The crowd of conservative activists gave warm responses to all three, but their loudest cheers were reserved for the combative Cruz, who won several standing ovations.
Ryan, who is working with GOP leaders and President Obama toward a possible agreement on the shutdown, was careful to criticize ObamaCare without making any promises about defunding it in this fight.
“Now, this president, he won’t agree to everything we need to do," Ryan said in the video. "A budget agreement — with this president and this Senate — it won’t solve all of our problems. But I hope it’s a start. I hope we can get a down payment on our debt.”
The potential 2016 presidential candidate said conservatives can “never give up on repealing and replacing ObamaCare” in the speech, not mentioning that his current push to raise the debt ceiling focuses on spending rather than conservative demands to defund Obama’s signature law.
Ryan’s taped comments drew polite applause from the audience.
Rubio, Ryan and Paul have all sought in different ways to balance appeals to the conservative wing of the party with moves to build support with more centrist voters.
Rubio’s work on immigration, Ryan’s part in the budget discussions and Paul’s protests about drone strikes all helped burnish their brands with independents or helped win them support within the Republican establishment.
Cruz has taken a very different approach, revving up the base and taking pride in his capacity to antagonize the establishment in both parties.
“There's a hunger among the conservative movement for conservative outreach, and [Cruz] represents that possibility,” former Ohio Secretary of State Ken Blackwell (R), who was in attendance, said.
Blackwell, who sits on the board of the Family Research Council, the socially conservative group that puts on the conference, as well as the fiscally conservative Club for Growth, argued all three senators all have different appeals to the base.
“They're not clones of each other. I think what most people realize is that each of them will have their issue where they will shine, or shine more than others,” he said.
Family Research Council President Tony Perkins agreed — and said Ryan, as a member of House leadership, has a “different role” than the others at this point.
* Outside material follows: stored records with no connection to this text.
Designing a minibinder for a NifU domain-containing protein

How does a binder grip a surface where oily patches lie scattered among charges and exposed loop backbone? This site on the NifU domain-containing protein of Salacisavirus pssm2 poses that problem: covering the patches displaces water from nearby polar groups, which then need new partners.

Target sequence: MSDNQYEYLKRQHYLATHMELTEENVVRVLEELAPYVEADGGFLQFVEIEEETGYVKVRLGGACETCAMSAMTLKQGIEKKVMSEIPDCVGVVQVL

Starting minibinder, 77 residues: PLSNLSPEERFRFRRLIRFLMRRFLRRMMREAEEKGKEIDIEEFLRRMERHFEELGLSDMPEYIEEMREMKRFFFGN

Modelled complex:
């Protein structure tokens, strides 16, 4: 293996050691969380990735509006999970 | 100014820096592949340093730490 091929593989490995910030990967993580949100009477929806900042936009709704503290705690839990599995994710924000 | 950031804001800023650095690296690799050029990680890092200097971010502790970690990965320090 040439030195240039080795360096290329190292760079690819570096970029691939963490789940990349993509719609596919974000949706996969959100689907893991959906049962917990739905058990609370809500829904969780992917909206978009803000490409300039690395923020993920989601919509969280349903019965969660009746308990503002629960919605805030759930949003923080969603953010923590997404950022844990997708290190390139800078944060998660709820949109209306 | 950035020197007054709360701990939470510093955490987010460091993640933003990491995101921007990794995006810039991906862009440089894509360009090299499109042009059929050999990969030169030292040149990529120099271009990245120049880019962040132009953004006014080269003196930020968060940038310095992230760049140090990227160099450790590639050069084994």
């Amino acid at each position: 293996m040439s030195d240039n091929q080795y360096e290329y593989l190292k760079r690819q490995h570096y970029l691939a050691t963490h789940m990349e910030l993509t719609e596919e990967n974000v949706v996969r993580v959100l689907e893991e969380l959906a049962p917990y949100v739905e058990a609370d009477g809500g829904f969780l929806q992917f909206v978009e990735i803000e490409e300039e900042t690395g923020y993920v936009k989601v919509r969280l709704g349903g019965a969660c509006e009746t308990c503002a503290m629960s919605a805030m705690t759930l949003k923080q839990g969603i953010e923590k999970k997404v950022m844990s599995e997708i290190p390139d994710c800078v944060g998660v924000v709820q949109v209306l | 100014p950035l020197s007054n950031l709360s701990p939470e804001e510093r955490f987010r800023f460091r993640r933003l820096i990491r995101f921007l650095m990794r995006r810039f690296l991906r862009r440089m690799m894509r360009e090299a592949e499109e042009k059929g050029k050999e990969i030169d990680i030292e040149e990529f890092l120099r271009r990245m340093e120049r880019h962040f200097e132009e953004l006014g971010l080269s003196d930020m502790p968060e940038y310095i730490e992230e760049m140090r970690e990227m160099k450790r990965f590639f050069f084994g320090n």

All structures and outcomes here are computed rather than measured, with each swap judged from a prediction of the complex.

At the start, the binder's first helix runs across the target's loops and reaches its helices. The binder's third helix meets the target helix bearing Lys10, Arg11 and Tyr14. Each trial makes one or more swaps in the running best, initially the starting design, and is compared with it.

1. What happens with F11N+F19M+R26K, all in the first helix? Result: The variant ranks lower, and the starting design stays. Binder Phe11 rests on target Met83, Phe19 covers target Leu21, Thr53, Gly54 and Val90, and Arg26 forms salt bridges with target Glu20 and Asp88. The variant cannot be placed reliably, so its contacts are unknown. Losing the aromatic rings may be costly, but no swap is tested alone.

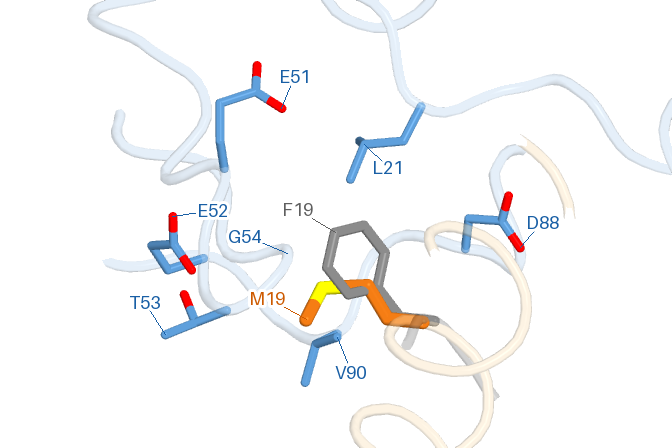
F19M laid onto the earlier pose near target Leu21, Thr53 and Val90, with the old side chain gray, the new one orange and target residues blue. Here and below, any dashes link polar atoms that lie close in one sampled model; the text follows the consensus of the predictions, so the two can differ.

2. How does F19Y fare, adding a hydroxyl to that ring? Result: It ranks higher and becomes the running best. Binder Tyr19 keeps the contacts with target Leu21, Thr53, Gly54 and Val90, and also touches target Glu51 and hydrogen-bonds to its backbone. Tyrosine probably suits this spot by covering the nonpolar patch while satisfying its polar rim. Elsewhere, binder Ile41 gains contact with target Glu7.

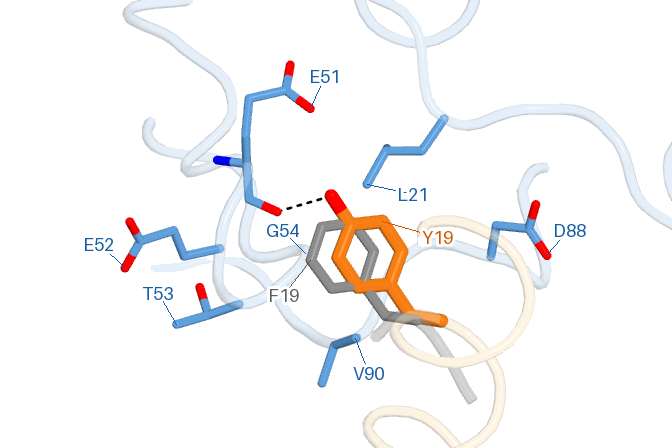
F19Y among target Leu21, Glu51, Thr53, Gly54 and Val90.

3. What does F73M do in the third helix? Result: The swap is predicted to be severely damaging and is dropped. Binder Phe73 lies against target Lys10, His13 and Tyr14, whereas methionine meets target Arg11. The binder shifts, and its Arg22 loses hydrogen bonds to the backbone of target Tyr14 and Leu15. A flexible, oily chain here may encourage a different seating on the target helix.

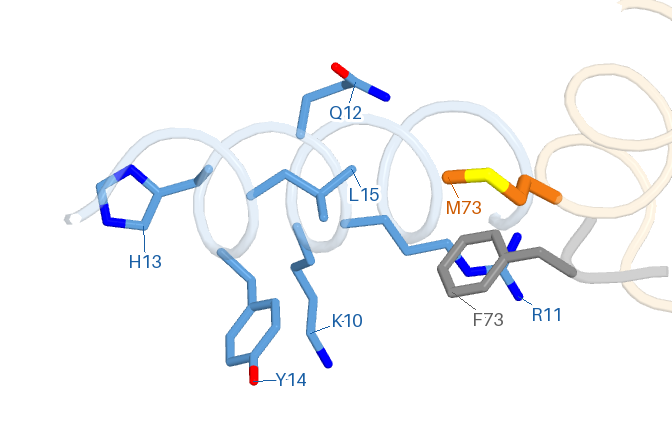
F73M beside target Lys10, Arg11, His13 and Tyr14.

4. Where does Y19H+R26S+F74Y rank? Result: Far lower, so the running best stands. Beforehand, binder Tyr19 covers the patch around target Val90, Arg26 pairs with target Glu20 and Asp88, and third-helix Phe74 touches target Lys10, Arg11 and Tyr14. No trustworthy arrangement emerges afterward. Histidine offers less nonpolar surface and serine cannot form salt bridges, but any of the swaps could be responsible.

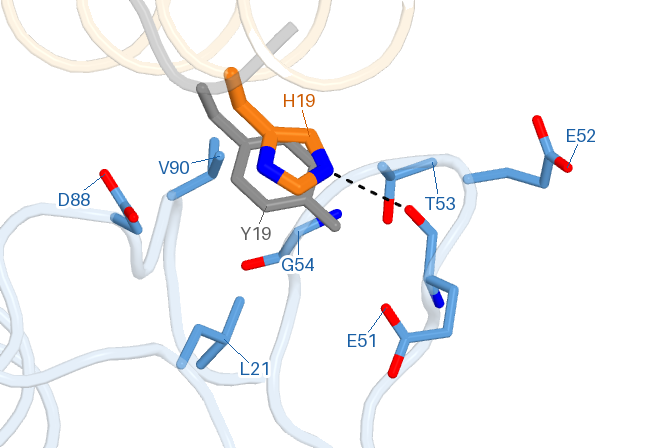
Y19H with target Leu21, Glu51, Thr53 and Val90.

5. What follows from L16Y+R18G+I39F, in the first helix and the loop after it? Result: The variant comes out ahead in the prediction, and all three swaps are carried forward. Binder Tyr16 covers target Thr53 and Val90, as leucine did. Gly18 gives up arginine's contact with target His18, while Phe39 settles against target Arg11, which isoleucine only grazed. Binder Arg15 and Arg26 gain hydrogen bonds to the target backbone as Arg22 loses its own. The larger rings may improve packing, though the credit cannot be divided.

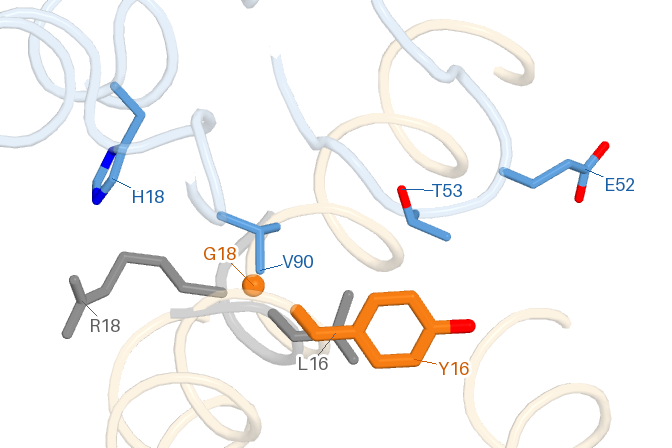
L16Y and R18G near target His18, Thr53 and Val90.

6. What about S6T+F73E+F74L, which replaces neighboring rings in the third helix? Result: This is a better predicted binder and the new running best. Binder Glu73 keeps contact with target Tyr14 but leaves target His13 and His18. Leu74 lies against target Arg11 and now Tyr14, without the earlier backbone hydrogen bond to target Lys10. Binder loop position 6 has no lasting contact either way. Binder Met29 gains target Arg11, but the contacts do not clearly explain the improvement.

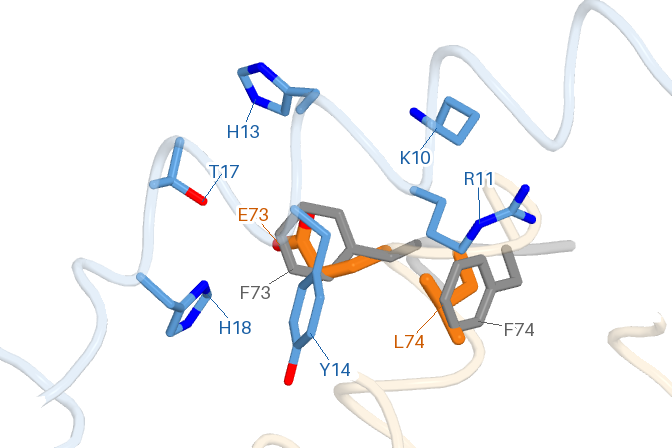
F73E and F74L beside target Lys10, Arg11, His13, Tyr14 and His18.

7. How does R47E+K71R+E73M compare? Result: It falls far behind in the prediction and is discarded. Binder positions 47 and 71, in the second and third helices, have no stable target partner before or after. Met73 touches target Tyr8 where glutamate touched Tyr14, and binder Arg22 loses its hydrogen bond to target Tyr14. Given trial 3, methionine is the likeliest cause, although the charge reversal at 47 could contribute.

“He has a different approach. I have an appreciation for his role. He's working with the budget, he's in leadership, he's got to do certain things. It's sometimes easier when you're not in a leadership position — in terms of putting the budget together, he's trying to bring these factions together,” he said.
“I may not agree with him on everything but I trust him because I believe he's coming at it from a principled position. And he's a conservative. He has a different role to play right now."